# [About this exercise]
Write out again, exactly, the lines below starting at the one with "Binder E48V near" and ending at the one with "Round 6. L7, in".

+++ Supplied material

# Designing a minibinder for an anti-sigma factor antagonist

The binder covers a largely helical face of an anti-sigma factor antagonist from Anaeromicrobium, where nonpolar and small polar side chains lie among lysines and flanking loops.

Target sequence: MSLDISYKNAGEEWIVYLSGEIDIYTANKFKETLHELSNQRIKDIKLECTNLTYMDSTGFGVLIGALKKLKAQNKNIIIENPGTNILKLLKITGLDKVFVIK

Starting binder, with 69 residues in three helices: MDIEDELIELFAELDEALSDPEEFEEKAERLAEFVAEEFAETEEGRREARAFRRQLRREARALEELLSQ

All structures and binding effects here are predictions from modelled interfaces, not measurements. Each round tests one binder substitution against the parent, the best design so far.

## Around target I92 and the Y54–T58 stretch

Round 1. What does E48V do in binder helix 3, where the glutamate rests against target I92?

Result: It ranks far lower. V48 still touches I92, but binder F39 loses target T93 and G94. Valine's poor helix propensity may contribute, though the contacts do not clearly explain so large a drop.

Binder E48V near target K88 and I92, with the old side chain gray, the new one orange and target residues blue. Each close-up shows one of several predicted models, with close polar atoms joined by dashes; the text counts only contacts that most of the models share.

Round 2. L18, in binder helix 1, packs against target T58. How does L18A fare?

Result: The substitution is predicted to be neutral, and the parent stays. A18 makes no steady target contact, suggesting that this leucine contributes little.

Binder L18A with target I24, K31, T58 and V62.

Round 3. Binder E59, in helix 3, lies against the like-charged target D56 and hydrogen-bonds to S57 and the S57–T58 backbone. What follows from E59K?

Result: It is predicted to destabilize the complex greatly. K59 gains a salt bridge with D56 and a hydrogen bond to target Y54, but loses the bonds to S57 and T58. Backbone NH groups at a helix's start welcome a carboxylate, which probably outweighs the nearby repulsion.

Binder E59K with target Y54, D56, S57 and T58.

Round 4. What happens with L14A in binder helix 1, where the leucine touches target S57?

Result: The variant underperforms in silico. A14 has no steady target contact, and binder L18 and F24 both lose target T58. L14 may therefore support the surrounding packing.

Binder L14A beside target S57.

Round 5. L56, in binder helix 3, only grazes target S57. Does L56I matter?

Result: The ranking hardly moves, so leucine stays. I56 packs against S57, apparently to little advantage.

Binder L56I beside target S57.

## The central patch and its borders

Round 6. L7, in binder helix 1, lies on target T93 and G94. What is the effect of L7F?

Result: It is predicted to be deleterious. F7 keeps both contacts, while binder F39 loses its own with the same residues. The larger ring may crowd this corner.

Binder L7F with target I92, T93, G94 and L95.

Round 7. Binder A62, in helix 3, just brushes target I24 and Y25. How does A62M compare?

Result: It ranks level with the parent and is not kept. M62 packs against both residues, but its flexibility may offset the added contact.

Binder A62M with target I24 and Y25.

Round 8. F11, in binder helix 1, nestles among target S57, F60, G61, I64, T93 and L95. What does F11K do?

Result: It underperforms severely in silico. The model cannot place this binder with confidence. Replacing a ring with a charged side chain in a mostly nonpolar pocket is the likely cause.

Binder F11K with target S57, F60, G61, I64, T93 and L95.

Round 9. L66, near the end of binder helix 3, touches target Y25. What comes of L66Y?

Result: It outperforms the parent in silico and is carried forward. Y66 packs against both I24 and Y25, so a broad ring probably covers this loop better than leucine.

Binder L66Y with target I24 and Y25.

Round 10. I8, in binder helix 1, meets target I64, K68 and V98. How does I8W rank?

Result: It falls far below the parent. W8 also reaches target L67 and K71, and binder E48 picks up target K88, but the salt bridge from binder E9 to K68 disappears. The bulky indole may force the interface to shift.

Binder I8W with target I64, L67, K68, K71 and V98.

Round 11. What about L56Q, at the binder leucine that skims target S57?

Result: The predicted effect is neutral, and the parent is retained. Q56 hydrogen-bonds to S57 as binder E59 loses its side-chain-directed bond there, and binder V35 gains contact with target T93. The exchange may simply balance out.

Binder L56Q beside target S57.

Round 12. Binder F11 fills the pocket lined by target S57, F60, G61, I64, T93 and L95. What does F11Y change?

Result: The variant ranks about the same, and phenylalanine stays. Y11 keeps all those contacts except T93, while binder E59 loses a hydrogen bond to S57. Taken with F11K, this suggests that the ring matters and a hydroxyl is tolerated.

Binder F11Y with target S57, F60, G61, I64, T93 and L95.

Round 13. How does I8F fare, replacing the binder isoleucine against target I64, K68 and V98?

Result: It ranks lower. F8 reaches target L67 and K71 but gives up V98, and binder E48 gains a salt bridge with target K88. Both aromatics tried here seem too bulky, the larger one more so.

++++++
+++ Supplied material

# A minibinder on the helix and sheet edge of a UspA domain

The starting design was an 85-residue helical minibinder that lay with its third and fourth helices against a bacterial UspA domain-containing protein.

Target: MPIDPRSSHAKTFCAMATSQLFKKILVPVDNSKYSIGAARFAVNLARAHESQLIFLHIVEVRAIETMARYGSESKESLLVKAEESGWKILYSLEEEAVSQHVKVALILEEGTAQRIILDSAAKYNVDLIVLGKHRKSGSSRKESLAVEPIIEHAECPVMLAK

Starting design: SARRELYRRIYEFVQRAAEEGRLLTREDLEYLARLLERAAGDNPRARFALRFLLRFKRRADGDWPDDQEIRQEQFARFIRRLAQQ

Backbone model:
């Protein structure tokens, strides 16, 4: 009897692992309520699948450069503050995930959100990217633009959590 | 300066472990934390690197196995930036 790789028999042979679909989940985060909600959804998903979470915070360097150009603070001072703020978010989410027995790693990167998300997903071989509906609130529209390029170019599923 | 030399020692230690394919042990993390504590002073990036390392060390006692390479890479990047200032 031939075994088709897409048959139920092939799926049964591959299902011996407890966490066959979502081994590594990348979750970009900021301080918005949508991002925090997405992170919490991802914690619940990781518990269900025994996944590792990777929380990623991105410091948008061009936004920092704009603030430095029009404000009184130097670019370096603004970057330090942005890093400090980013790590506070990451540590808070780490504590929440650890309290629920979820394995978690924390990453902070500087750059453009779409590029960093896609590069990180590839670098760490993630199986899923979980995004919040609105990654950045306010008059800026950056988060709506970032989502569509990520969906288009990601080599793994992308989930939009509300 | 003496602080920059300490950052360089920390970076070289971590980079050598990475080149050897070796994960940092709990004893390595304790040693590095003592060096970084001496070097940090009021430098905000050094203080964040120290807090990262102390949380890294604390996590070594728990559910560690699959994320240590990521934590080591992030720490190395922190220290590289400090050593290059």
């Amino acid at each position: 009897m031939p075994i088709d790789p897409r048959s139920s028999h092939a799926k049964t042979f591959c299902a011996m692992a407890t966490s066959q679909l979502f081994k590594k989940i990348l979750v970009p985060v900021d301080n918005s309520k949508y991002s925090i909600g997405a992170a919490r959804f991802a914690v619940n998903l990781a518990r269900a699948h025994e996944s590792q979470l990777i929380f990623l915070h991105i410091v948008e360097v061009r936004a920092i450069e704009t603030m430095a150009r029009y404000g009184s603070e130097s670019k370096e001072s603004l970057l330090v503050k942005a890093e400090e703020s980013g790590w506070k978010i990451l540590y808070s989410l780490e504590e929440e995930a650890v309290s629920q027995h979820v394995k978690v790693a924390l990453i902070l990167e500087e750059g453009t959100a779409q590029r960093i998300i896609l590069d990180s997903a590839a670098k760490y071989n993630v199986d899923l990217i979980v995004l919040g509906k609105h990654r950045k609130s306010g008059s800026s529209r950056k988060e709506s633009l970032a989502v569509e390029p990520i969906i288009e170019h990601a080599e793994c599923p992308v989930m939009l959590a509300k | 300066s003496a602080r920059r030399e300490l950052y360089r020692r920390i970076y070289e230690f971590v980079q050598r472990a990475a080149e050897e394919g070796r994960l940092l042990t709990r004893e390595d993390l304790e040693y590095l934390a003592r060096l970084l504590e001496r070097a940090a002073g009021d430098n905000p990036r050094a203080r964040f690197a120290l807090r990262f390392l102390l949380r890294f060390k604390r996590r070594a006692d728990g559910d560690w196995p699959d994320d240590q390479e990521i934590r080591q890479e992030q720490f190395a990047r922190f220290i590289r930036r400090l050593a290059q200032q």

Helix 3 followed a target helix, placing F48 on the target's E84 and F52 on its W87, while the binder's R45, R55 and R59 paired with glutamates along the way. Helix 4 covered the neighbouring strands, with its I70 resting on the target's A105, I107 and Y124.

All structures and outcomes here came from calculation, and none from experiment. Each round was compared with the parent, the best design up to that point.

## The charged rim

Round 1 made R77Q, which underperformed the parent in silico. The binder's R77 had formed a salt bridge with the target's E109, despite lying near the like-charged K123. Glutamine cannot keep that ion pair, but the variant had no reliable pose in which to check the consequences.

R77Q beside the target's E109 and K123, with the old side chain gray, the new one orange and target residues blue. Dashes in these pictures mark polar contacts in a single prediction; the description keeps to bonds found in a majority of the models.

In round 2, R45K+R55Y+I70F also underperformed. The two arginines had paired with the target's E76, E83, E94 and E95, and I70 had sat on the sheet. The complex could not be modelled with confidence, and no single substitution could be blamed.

++++++

# [Expected answer]
Binder E48V near target K88 and I92, with the old side chain gray, the new one orange and target residues blue. Each close-up shows one of several predicted models, with close polar atoms joined by dashes; the text counts only contacts that most of the models share.

Round 2. L18, in binder helix 1, packs against target T58. How does L18A fare?

Result: The substitution is predicted to be neutral, and the parent stays. A18 makes no steady target contact, suggesting that this leucine contributes little.

Binder L18A with target I24, K31, T58 and V62.

Round 3. Binder E59, in helix 3, lies against the like-charged target D56 and hydrogen-bonds to S57 and the S57–T58 backbone. What follows from E59K?

Result: It is predicted to destabilize the complex greatly. K59 gains a salt bridge with D56 and a hydrogen bond to target Y54, but loses the bonds to S57 and T58. Backbone NH groups at a helix's start welcome a carboxylate, which probably outweighs the nearby repulsion.

Binder E59K with target Y54, D56, S57 and T58.

Round 4. What happens with L14A in binder helix 1, where the leucine touches target S57?

Result: The variant underperforms in silico. A14 has no steady target contact, and binder L18 and F24 both lose target T58. L14 may therefore support the surrounding packing.

Binder L14A beside target S57.

Round 5. L56, in binder helix 3, only grazes target S57. Does L56I matter?

Result: The ranking hardly moves, so leucine stays. I56 packs against S57, apparently to little advantage.

Binder L56I beside target S57.

## The central patch and its borders

Round 6. L7, in binder helix 1, lies on target T93 and G94. What is the effect of L7F?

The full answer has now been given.